Work required
Within the entries below, please retype exactly the lines starting with the line that has "## 2. F52W/N101L" and going on through the line that has "F52W with target Gly42, Ile43 and Asn46.", but not the pictures.

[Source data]
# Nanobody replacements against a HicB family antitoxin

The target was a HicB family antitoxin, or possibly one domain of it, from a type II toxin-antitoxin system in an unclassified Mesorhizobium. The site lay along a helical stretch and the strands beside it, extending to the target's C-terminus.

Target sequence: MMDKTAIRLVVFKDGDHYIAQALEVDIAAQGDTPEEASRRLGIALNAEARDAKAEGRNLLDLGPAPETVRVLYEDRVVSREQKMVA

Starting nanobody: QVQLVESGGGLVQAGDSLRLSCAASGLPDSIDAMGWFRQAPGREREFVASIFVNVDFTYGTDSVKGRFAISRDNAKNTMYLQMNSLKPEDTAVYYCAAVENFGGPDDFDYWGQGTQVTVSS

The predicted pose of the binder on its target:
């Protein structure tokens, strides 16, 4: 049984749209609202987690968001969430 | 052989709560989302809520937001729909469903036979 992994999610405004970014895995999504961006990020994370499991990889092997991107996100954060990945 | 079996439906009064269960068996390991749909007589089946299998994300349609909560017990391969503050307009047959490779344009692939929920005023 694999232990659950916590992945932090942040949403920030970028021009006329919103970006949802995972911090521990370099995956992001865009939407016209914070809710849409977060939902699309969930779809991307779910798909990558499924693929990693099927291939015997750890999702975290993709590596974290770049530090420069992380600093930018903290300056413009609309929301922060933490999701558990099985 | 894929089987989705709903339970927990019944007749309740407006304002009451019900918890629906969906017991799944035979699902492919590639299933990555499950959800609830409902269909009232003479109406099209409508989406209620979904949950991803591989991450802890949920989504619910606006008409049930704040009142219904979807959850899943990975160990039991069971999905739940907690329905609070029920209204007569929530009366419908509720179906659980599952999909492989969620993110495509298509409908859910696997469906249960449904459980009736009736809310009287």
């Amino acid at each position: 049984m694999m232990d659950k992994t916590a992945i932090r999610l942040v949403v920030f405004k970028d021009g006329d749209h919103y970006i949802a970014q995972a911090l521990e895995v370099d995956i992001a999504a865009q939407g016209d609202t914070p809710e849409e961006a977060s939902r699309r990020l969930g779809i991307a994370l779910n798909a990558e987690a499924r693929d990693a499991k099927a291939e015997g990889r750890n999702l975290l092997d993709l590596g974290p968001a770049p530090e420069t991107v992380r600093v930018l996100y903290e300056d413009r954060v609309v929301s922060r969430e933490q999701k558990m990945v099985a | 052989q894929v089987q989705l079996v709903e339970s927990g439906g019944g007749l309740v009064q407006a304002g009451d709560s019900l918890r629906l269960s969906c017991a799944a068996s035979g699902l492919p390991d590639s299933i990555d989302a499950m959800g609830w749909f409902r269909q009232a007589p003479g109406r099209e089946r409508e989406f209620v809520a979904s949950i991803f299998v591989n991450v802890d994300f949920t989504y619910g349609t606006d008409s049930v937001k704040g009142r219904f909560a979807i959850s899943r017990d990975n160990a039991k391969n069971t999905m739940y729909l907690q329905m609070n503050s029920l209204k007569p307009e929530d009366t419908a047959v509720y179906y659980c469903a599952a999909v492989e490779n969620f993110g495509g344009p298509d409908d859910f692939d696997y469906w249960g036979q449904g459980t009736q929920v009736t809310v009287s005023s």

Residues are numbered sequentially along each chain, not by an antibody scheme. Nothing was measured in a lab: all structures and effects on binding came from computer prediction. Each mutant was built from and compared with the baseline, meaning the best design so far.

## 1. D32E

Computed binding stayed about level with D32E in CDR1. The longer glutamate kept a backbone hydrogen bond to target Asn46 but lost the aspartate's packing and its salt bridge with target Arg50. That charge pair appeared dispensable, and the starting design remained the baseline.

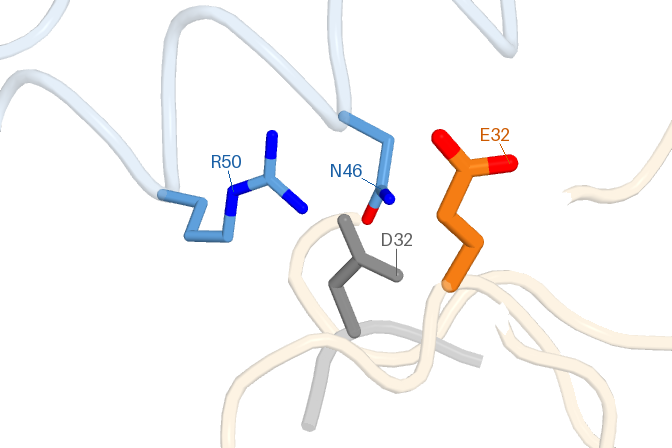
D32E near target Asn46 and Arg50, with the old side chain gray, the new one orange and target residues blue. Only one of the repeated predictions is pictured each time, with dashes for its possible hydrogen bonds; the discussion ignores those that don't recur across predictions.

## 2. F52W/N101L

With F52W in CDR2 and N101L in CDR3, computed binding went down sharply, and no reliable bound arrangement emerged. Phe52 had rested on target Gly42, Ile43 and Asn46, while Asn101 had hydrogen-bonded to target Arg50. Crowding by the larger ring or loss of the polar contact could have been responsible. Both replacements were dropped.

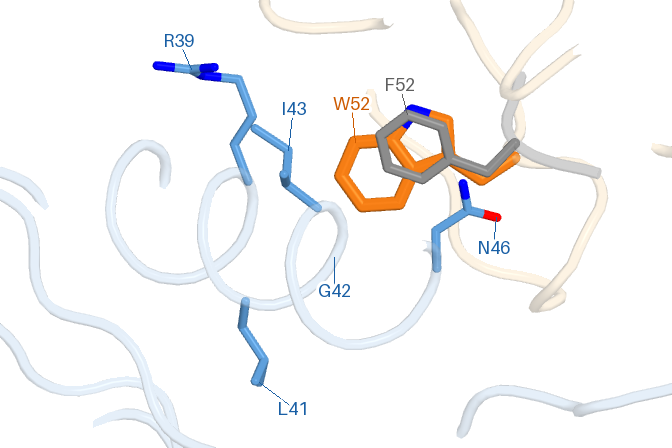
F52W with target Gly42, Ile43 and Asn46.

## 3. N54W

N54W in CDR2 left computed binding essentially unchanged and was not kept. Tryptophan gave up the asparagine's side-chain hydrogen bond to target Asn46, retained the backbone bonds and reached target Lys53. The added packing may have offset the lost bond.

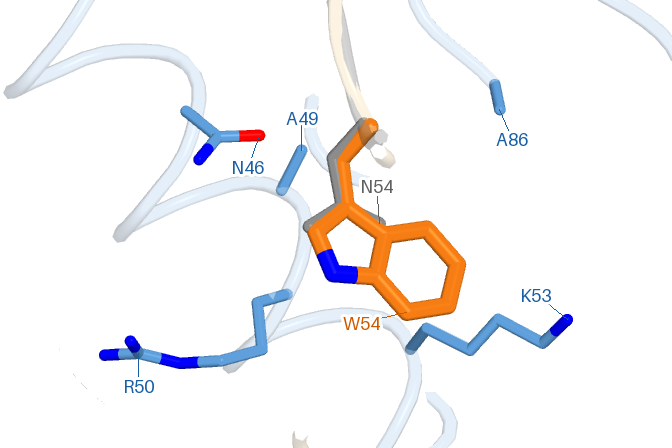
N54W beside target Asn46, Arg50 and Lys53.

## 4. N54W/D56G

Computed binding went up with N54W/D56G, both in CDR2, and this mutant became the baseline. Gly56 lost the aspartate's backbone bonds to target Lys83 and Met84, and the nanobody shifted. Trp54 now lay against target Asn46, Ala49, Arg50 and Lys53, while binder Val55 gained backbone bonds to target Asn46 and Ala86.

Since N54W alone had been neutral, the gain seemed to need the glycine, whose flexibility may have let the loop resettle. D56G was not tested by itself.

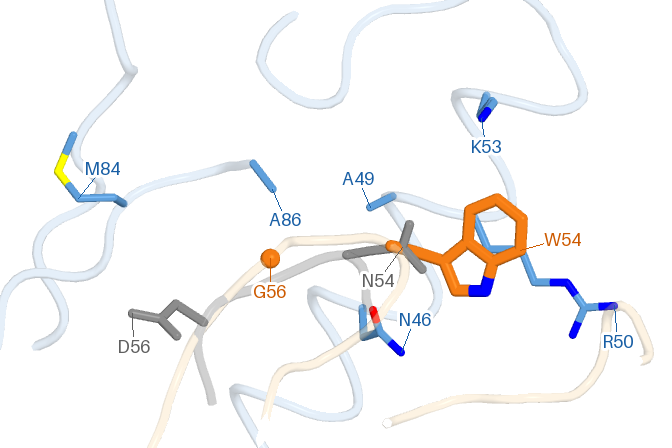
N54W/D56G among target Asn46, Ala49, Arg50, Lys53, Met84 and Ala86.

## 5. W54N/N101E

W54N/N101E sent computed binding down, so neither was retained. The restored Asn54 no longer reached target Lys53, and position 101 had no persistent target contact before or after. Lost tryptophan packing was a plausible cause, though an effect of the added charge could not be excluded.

Exercise response
## 2. F52W/N101L

With F52W in CDR2 and N101L in CDR3, computed binding went down sharply, and no reliable bound arrangement emerged. Phe52 had rested on target Gly42, Ile43 and Asn46, while Asn101 had hydrogen-bonded to target Arg50. Crowding by the larger ring or loss of the polar contact could have been responsible. Both replacements were dropped.

F52W with target Gly42, Ile43 and Asn46.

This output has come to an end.